[Data items]
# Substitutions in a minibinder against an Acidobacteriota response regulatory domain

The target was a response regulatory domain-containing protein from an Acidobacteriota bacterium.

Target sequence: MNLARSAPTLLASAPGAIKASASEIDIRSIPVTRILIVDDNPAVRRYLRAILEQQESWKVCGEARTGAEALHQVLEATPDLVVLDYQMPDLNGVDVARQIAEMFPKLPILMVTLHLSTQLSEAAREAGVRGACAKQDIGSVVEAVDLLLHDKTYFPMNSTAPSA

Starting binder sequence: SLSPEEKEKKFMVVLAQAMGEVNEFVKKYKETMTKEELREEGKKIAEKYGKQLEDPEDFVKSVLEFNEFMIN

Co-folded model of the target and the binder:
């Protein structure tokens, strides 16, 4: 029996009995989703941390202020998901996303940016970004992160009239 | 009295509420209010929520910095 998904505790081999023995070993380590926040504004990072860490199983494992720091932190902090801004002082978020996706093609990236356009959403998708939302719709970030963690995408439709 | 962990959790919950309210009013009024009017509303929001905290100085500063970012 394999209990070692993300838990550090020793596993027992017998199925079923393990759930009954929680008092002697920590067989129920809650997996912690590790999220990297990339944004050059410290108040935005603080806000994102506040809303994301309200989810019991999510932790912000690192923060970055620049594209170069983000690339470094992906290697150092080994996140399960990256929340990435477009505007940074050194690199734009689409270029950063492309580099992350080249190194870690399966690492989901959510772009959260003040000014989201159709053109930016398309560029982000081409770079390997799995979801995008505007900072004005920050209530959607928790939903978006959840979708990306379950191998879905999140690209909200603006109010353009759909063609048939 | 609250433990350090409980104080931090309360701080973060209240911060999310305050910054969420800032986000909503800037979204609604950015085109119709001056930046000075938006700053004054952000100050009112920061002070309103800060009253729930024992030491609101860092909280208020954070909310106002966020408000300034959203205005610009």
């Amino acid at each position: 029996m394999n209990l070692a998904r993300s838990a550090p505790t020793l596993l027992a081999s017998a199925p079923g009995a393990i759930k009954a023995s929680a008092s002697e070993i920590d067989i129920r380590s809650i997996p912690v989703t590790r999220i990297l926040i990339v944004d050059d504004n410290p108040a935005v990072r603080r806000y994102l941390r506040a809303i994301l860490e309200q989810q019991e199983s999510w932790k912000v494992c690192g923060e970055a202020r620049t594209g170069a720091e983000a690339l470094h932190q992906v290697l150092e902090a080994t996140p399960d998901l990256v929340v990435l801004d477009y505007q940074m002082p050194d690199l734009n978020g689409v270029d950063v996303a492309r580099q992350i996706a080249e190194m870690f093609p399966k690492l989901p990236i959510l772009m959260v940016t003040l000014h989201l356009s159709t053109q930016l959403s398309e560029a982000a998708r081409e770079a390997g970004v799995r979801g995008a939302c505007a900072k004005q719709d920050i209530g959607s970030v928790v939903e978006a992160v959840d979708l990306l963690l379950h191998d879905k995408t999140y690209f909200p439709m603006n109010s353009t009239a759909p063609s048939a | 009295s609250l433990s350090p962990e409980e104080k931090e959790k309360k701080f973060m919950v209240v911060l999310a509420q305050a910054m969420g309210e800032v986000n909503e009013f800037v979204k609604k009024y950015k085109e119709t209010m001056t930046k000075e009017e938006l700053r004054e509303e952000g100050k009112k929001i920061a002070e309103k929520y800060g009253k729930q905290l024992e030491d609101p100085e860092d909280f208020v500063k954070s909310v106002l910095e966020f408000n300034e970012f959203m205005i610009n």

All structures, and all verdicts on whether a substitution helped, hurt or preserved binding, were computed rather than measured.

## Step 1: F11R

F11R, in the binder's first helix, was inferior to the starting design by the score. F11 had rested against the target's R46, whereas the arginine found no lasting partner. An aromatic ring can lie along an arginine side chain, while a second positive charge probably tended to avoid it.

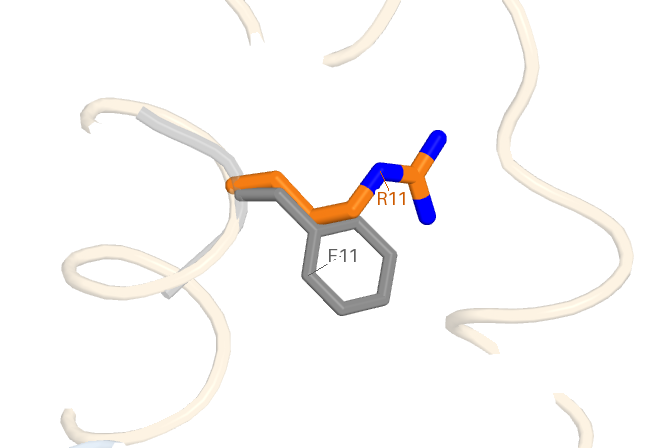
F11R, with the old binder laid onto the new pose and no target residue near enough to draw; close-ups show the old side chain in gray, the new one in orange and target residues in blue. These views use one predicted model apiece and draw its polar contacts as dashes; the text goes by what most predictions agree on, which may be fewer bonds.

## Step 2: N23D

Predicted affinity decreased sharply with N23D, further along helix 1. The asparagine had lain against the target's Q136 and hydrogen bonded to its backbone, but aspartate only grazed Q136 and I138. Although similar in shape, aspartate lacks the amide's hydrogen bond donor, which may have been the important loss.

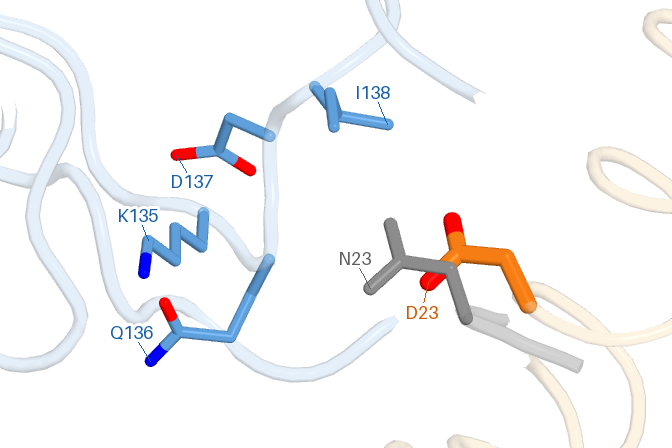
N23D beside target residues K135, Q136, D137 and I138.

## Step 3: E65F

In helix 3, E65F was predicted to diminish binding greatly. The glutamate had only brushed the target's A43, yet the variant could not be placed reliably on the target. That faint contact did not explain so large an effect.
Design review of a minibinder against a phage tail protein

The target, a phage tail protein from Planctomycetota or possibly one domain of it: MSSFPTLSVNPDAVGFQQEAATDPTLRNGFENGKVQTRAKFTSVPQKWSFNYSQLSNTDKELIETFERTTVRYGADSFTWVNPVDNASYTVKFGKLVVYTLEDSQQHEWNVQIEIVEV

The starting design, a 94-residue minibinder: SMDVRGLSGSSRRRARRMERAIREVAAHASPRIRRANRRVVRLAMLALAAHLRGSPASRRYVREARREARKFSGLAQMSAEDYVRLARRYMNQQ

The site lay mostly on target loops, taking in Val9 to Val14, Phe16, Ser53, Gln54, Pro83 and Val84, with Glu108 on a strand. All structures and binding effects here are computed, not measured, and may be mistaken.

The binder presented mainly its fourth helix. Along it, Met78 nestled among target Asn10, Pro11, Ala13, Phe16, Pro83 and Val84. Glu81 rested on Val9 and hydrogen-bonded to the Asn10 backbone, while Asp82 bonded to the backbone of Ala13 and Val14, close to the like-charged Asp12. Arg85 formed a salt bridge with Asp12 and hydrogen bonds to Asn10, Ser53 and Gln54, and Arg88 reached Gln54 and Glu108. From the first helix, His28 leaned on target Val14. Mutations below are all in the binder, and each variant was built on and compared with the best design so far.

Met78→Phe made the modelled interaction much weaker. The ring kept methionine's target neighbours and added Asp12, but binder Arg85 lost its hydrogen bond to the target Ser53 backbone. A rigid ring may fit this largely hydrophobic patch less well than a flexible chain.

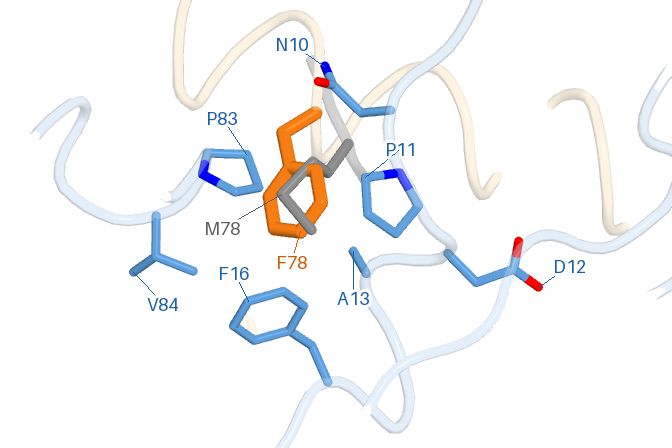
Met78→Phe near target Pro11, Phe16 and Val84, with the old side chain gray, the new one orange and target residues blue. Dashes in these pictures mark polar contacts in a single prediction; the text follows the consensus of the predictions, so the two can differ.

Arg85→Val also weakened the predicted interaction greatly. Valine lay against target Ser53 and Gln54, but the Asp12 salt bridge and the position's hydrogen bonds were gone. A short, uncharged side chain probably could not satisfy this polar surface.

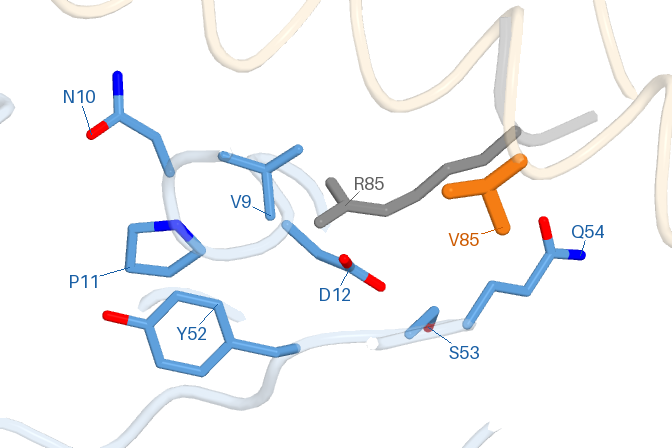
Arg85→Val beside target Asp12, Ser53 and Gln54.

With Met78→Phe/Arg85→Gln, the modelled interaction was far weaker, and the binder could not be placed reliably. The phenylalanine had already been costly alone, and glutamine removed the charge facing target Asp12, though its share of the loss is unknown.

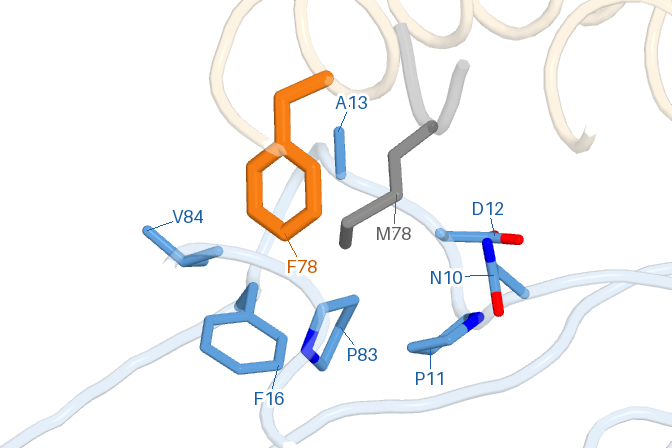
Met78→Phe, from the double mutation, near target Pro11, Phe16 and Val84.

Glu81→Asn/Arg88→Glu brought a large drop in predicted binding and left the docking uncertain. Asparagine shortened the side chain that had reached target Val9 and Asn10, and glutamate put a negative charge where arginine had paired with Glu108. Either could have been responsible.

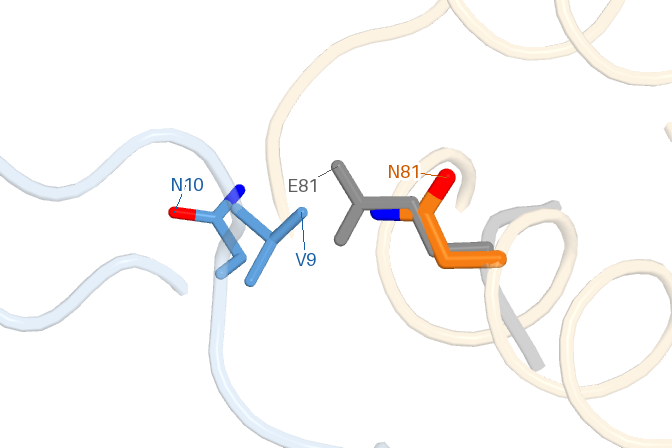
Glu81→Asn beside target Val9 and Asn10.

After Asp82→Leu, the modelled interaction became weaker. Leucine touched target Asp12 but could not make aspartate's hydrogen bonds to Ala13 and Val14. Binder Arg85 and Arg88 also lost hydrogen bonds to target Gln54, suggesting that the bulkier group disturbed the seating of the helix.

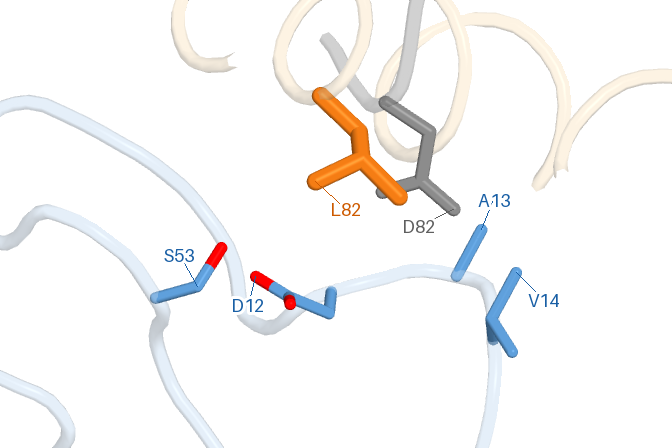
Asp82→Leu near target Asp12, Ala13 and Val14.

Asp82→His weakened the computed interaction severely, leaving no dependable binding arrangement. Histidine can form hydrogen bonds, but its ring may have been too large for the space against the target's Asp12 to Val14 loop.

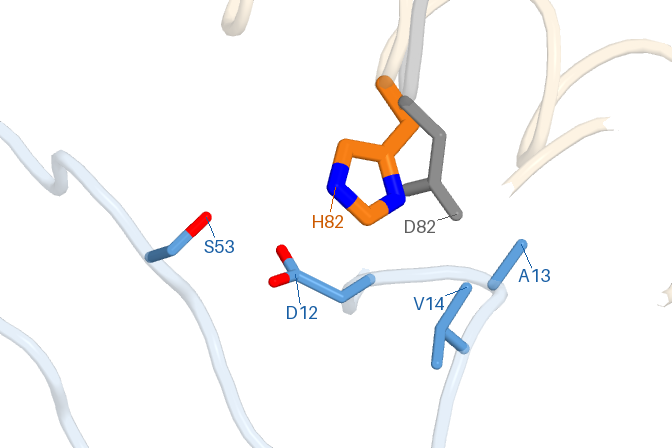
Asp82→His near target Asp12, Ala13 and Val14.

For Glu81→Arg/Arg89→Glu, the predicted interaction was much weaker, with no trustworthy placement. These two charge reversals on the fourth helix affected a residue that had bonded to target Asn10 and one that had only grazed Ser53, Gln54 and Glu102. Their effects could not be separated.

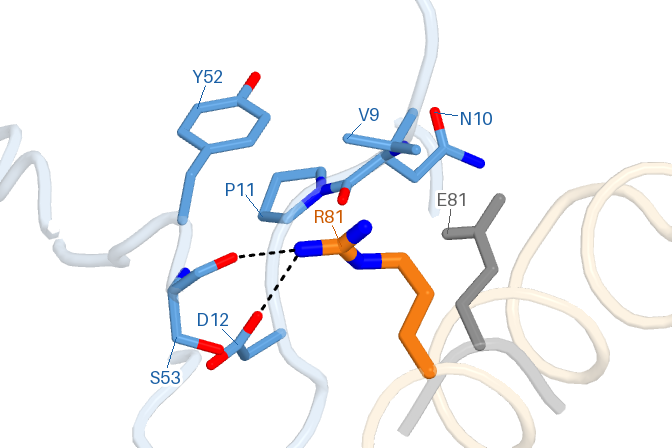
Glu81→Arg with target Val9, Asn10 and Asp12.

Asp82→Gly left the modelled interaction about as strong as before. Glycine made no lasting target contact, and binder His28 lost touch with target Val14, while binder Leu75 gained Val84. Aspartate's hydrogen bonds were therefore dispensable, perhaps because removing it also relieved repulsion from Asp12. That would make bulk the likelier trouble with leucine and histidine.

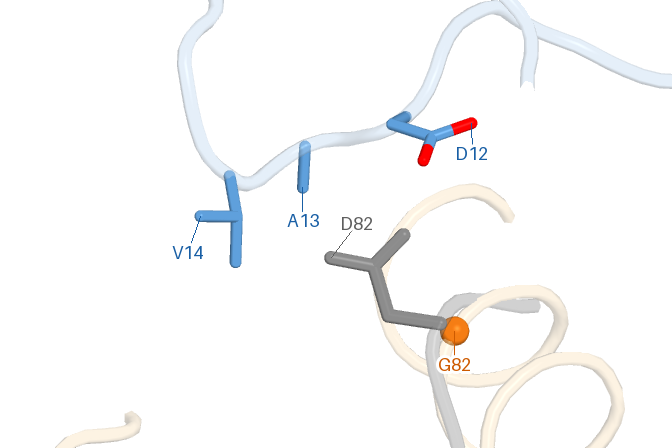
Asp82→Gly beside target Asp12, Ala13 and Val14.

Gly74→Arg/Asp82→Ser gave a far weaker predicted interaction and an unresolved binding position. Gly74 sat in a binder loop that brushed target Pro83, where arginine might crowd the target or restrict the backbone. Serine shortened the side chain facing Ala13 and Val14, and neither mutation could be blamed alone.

◆ **What the task requires**
If a line above holds "modelled", count it; say how many such lines there are and nothing else.

◆ **Answer section**
4